▶ [TASK DIRECTIONS] Print the whole listing below exactly as given, pictures excluded.

** ENTRIES PROVIDED follows **

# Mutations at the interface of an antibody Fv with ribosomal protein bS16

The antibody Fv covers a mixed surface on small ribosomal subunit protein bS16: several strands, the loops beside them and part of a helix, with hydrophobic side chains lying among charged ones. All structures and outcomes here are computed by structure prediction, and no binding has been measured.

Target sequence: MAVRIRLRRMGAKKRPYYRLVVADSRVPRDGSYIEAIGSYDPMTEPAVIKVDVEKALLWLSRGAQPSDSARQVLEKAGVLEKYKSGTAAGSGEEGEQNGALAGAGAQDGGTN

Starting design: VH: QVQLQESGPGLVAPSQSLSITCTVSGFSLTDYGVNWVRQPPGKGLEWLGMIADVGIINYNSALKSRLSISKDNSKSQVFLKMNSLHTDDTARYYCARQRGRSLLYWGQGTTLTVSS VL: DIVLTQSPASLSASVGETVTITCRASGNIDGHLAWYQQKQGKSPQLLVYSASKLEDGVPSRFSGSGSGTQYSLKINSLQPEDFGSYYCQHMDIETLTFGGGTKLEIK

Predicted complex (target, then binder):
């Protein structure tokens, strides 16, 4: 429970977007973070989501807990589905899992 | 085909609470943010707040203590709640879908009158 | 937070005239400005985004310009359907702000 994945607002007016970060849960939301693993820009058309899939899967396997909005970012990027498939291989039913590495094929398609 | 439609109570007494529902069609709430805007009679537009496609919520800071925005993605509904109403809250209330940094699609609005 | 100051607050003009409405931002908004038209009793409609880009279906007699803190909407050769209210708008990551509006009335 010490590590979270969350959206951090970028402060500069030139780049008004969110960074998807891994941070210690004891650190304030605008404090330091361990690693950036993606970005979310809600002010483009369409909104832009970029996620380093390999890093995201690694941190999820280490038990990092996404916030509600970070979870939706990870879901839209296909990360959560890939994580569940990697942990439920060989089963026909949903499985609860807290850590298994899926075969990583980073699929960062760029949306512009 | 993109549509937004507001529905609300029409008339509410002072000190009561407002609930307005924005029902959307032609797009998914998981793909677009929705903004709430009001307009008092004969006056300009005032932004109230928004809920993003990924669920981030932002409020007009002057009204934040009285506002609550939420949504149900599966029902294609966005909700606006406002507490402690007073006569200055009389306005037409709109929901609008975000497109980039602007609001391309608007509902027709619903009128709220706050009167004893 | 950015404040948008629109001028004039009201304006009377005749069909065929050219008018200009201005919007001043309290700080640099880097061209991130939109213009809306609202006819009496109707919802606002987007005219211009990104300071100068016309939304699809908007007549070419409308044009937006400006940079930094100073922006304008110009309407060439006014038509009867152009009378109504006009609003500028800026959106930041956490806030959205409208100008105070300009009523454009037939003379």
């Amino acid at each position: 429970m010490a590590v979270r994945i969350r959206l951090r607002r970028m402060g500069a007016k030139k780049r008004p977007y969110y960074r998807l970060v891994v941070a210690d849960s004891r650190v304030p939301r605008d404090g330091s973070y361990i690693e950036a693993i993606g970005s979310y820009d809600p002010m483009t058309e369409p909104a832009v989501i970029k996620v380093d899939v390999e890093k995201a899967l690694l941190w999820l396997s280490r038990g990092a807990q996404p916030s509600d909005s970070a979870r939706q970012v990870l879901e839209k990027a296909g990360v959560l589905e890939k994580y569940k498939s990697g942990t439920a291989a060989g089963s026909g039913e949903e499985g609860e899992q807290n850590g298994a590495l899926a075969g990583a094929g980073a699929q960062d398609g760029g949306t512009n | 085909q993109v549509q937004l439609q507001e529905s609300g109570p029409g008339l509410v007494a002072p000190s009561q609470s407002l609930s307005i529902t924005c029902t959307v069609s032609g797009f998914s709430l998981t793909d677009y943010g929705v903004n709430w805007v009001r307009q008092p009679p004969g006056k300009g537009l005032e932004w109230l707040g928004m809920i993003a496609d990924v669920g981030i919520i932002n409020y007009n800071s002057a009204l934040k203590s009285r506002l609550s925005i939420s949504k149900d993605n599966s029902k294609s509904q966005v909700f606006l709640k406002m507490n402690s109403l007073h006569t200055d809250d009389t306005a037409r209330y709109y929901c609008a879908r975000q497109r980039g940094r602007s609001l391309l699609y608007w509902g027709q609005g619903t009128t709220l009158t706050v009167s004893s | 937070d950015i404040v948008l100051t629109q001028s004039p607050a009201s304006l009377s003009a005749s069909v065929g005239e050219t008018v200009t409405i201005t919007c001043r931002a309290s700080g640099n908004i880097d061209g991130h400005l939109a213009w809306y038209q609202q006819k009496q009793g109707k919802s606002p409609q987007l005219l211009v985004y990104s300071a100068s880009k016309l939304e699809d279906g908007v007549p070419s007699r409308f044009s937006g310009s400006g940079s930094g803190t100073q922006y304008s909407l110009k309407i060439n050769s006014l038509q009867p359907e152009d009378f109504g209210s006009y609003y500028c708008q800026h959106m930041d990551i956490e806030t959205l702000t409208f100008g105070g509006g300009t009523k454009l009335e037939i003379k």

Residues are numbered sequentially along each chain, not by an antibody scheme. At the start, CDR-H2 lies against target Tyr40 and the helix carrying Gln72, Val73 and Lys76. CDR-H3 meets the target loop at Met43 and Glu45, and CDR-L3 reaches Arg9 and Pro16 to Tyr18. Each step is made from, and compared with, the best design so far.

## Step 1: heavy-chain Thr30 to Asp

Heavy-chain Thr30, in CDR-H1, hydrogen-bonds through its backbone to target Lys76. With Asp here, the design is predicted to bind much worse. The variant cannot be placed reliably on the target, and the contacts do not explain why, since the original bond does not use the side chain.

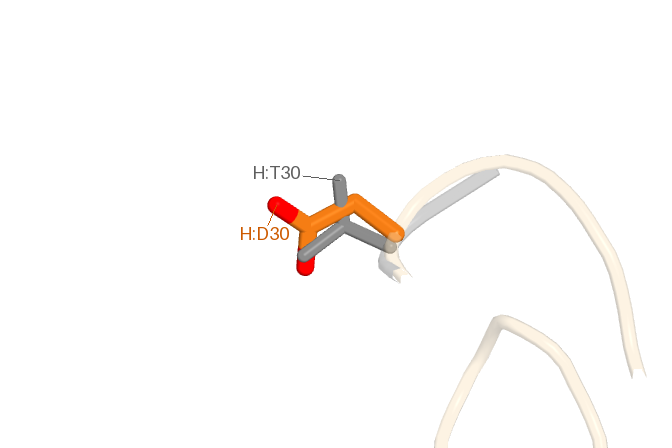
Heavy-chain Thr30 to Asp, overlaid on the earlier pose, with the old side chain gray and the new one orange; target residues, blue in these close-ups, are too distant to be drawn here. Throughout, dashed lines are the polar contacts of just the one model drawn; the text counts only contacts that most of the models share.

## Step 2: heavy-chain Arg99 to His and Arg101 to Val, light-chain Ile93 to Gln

** End of ENTRIES PROVIDED **

▶ [SOLUTION FOR THIS TASK]
# Mutations at the interface of an antibody Fv with ribosomal protein bS16

The antibody Fv covers a mixed surface on small ribosomal subunit protein bS16: several strands, the loops beside them and part of a helix, with hydrophobic side chains lying among charged ones. All structures and outcomes here are computed by structure prediction, and no binding has been measured.

Target sequence: MAVRIRLRRMGAKKRPYYRLVVADSRVPRDGSYIEAIGSYDPMTEPAVIKVDVEKALLWLSRGAQPSDSARQVLEKAGVLEKYKSGTAAGSGEEGEQNGALAGAGAQDGGTN

Starting design: VH: QVQLQESGPGLVAPSQSLSITCTVSGFSLTDYGVNWVRQPPGKGLEWLGMIADVGIINYNSALKSRLSISKDNSKSQVFLKMNSLHTDDTARYYCARQRGRSLLYWGQGTTLTVSS VL: DIVLTQSPASLSASVGETVTITCRASGNIDGHLAWYQQKQGKSPQLLVYSASKLEDGVPSRFSGSGSGTQYSLKINSLQPEDFGSYYCQHMDIETLTFGGGTKLEIK

Predicted complex (target, then binder):
């Protein structure tokens, strides 16, 4: 429970977007973070989501807990589905899992 | 085909609470943010707040203590709640879908009158 | 937070005239400005985004310009359907702000 994945607002007016970060849960939301693993820009058309899939899967396997909005970012990027498939291989039913590495094929398609 | 439609109570007494529902069609709430805007009679537009496609919520800071925005993605509904109403809250209330940094699609609005 | 100051607050003009409405931002908004038209009793409609880009279906007699803190909407050769209210708008990551509006009335 010490590590979270969350959206951090970028402060500069030139780049008004969110960074998807891994941070210690004891650190304030605008404090330091361990690693950036993606970005979310809600002010483009369409909104832009970029996620380093390999890093995201690694941190999820280490038990990092996404916030509600970070979870939706990870879901839209296909990360959560890939994580569940990697942990439920060989089963026909949903499985609860807290850590298994899926075969990583980073699929960062760029949306512009 | 993109549509937004507001529905609300029409008339509410002072000190009561407002609930307005924005029902959307032609797009998914998981793909677009929705903004709430009001307009008092004969006056300009005032932004109230928004809920993003990924669920981030932002409020007009002057009204934040009285506002609550939420949504149900599966029902294609966005909700606006406002507490402690007073006569200055009389306005037409709109929901609008975000497109980039602007609001391309608007509902027709619903009128709220706050009167004893 | 950015404040948008629109001028004039009201304006009377005749069909065929050219008018200009201005919007001043309290700080640099880097061209991130939109213009809306609202006819009496109707919802606002987007005219211009990104300071100068016309939304699809908007007549070419409308044009937006400006940079930094100073922006304008110009309407060439006014038509009867152009009378109504006009609003500028800026959106930041956490806030959205409208100008105070300009009523454009037939003379």
């Amino acid at each position: 429970m010490a590590v979270r994945i969350r959206l951090r607002r970028m402060g500069a007016k030139k780049r008004p977007y969110y960074r998807l970060v891994v941070a210690d849960s004891r650190v304030p939301r605008d404090g330091s973070y361990i690693e950036a693993i993606g970005s979310y820009d809600p002010m483009t058309e369409p909104a832009v989501i970029k996620v380093d899939v390999e890093k995201a899967l690694l941190w999820l396997s280490r038990g990092a807990q996404p916030s509600d909005s970070a979870r939706q970012v990870l879901e839209k990027a296909g990360v959560l589905e890939k994580y569940k498939s990697g942990t439920a291989a060989g089963s026909g039913e949903e499985g609860e899992q807290n850590g298994a590495l899926a075969g990583a094929g980073a699929q960062d398609g760029g949306t512009n | 085909q993109v549509q937004l439609q507001e529905s609300g109570p029409g008339l509410v007494a002072p000190s009561q609470s407002l609930s307005i529902t924005c029902t959307v069609s032609g797009f998914s709430l998981t793909d677009y943010g929705v903004n709430w805007v009001r307009q008092p009679p004969g006056k300009g537009l005032e932004w109230l707040g928004m809920i993003a496609d990924v669920g981030i919520i932002n409020y007009n800071s002057a009204l934040k203590s009285r506002l609550s925005i939420s949504k149900d993605n599966s029902k294609s509904q966005v909700f606006l709640k406002m507490n402690s109403l007073h006569t200055d809250d009389t306005a037409r209330y709109y929901c609008a879908r975000q497109r980039g940094r602007s609001l391309l699609y608007w509902g027709q609005g619903t009128t709220l009158t706050v009167s004893s | 937070d950015i404040v948008l100051t629109q001028s004039p607050a009201s304006l009377s003009a005749s069909v065929g005239e050219t008018v200009t409405i201005t919007c001043r931002a309290s700080g640099n908004i880097d061209g991130h400005l939109a213009w809306y038209q609202q006819k009496q009793g109707k919802s606002p409609q987007l005219l211009v985004y990104s300071a100068s880009k016309l939304e699809d279906g908007v007549p070419s007699r409308f044009s937006g310009s400006g940079s930094g803190t100073q922006y304008s909407l110009k309407i060439n050769s006014l038509q009867p359907e152009d009378f109504g209210s006009y609003y500028c708008q800026h959106m930041d990551i956490e806030t959205l702000t409208f100008g105070g509006g300009t009523k454009l009335e037939i003379k």

Residues are numbered sequentially along each chain, not by an antibody scheme. At the start, CDR-H2 lies against target Tyr40 and the helix carrying Gln72, Val73 and Lys76. CDR-H3 meets the target loop at Met43 and Glu45, and CDR-L3 reaches Arg9 and Pro16 to Tyr18. Each step is made from, and compared with, the best design so far.

## Step 1: heavy-chain Thr30 to Asp

Heavy-chain Thr30, in CDR-H1, hydrogen-bonds through its backbone to target Lys76. With Asp here, the design is predicted to bind much worse. The variant cannot be placed reliably on the target, and the contacts do not explain why, since the original bond does not use the side chain.

Heavy-chain Thr30 to Asp, overlaid on the earlier pose, with the old side chain gray and the new one orange; target residues, blue in these close-ups, are too distant to be drawn here. Throughout, dashed lines are the polar contacts of just the one model drawn; the text counts only contacts that most of the models share.

## Step 2: heavy-chain Arg99 to His and Arg101 to Val, light-chain Ile93 to Gln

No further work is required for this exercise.